Although only a few studies have examined fungal sporulation on plants grown at elevated atmospheric CO2 concentration, there has been extensive work examining sporulation on artificial growth media and on plants with different levels of nitrogen content. In some pathogenic fungal species, sporulation on living leaves is greatest at medium C:N (Walters and Bingham 2007), but other species sporulate maximally at high C:N. The C:N that promotes the most sporulation varies among fungal species and even strains (Elson et al. 1998; Gao et al. 2007). These varying trends among fungal taxa may reflect different reproductive strategies, specializations, and functional tradeoffs needed to thrive in different environmental and host conditions (Pariaud et al. 2009). There is experimental evidence that while the greatest numbers of spores may be produced at high C:N in some fungal taxa, spore protein content, germination success, and host-plant infectivity are greater when more nitrogen is available (Jackson and Schisler 1992; Yu et al. 1998).

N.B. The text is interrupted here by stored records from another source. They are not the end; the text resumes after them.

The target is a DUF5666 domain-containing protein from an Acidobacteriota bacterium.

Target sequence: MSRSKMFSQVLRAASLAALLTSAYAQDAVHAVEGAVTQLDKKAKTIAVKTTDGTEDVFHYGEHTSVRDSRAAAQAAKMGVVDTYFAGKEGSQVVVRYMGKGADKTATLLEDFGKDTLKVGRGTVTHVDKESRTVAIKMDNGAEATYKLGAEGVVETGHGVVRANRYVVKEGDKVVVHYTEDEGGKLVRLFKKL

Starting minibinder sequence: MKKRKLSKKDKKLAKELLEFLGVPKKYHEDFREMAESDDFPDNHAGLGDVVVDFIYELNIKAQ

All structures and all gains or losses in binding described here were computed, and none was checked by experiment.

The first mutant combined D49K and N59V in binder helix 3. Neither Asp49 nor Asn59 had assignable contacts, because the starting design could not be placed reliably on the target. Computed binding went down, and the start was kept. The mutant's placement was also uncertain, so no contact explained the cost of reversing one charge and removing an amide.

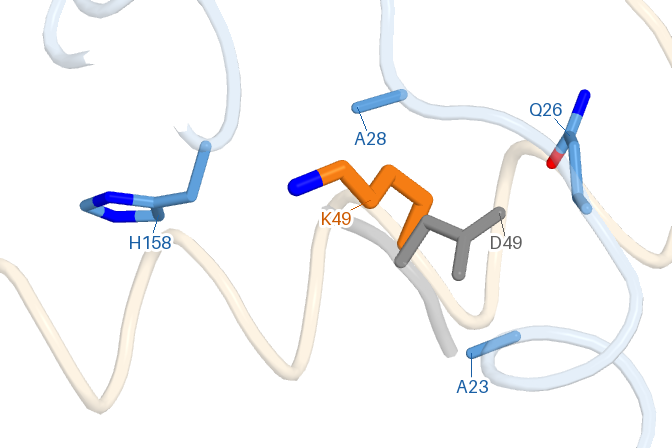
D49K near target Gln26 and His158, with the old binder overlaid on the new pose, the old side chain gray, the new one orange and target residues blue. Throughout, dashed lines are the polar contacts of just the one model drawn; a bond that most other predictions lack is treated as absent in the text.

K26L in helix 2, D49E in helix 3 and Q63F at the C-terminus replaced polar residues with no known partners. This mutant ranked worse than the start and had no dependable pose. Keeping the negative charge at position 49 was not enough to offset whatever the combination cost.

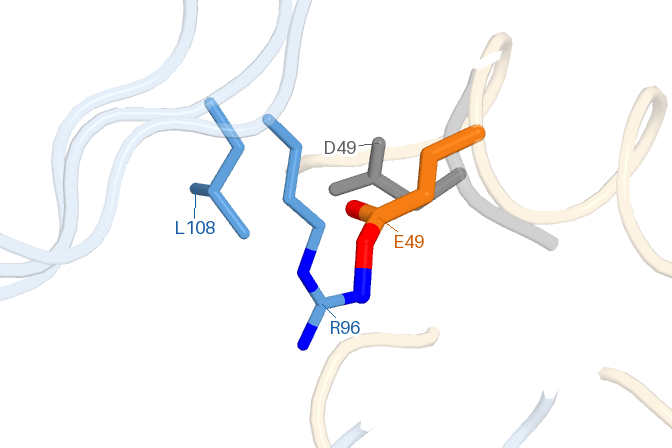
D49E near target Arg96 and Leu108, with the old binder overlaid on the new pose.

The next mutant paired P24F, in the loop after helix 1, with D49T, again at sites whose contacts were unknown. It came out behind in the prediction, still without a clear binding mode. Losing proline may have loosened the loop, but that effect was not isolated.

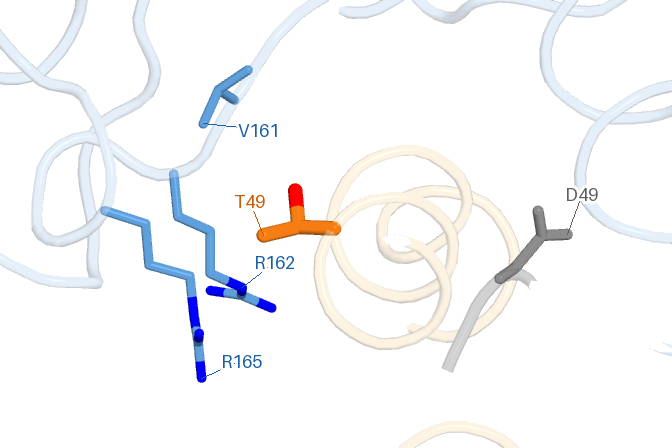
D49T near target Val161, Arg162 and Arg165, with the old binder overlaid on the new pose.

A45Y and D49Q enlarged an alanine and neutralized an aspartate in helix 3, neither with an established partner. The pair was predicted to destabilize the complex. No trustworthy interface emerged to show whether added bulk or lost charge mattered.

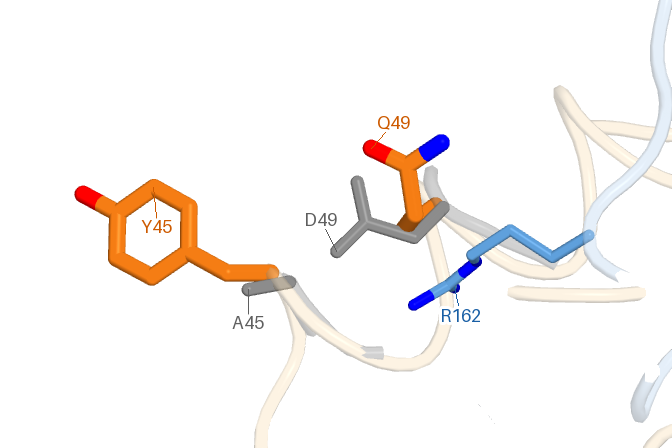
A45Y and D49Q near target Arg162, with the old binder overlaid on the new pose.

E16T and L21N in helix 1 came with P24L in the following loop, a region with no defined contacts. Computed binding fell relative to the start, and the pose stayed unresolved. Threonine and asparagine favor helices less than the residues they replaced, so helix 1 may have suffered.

In our study, the decreasing content of antigenic protein in A. alternata spores grown at higher C:N suggests increasing nitrogen limitation of the fungus. It is not yet clear if this nitrogen limitation is associated with compromised germination, growth, or allergenicity of individual A. alternata spores.

Meta-analyses of plant responses to elevated atmospheric CO2 concentration reveal clear trends despite variation among plant species and experimental conditions. The mean increase in C:N across many studies of grass species grown at doubled atmospheric CO2 concentration was 24.4% (Taub and Wang 2008). The responses of plants to less-than-doubled increases in atmospheric CO2 concentration have not been well studied, so expectations for C:N of plant tissues grown in real-world, gradually increasing atmospheric CO2 concentration cannot be predicted with certainty. However, an observational study of herbarium leaf specimens found that leaf nitrogen content decreased by a mean of 17% across samples from the early, mid, and late 20th century for 11 C3 plant species (Penuelas and Estiarte 1997) [recorded global levels of atmospheric CO2 concentration increased from < 320 in 1958 to 388 µmol/mol in July 2009 (National Oceanic and Atmospheric Administration 2009)]. The authors attribute the decreased leaf nitrogen content to the combination of direct and indirect (warming) effects of rising atmospheric CO2 concentration, and their findings are corroborated by other observational and experimental measurements (Denman et al. 2007; Gifford et al. 2000; Taub et al. 2008; Taub and Wang 2008). Thus, this evidence of increased plant C:N associated with rising atmospheric CO2 concentration and climatic change is consistent with increased sporulation of allergenic fungi, as observed in the current study, and has implications for increasing the prevalence and severity of allergy and asthma symptoms (Beggs and Bambrick 2005; D’Amato et al. 2005).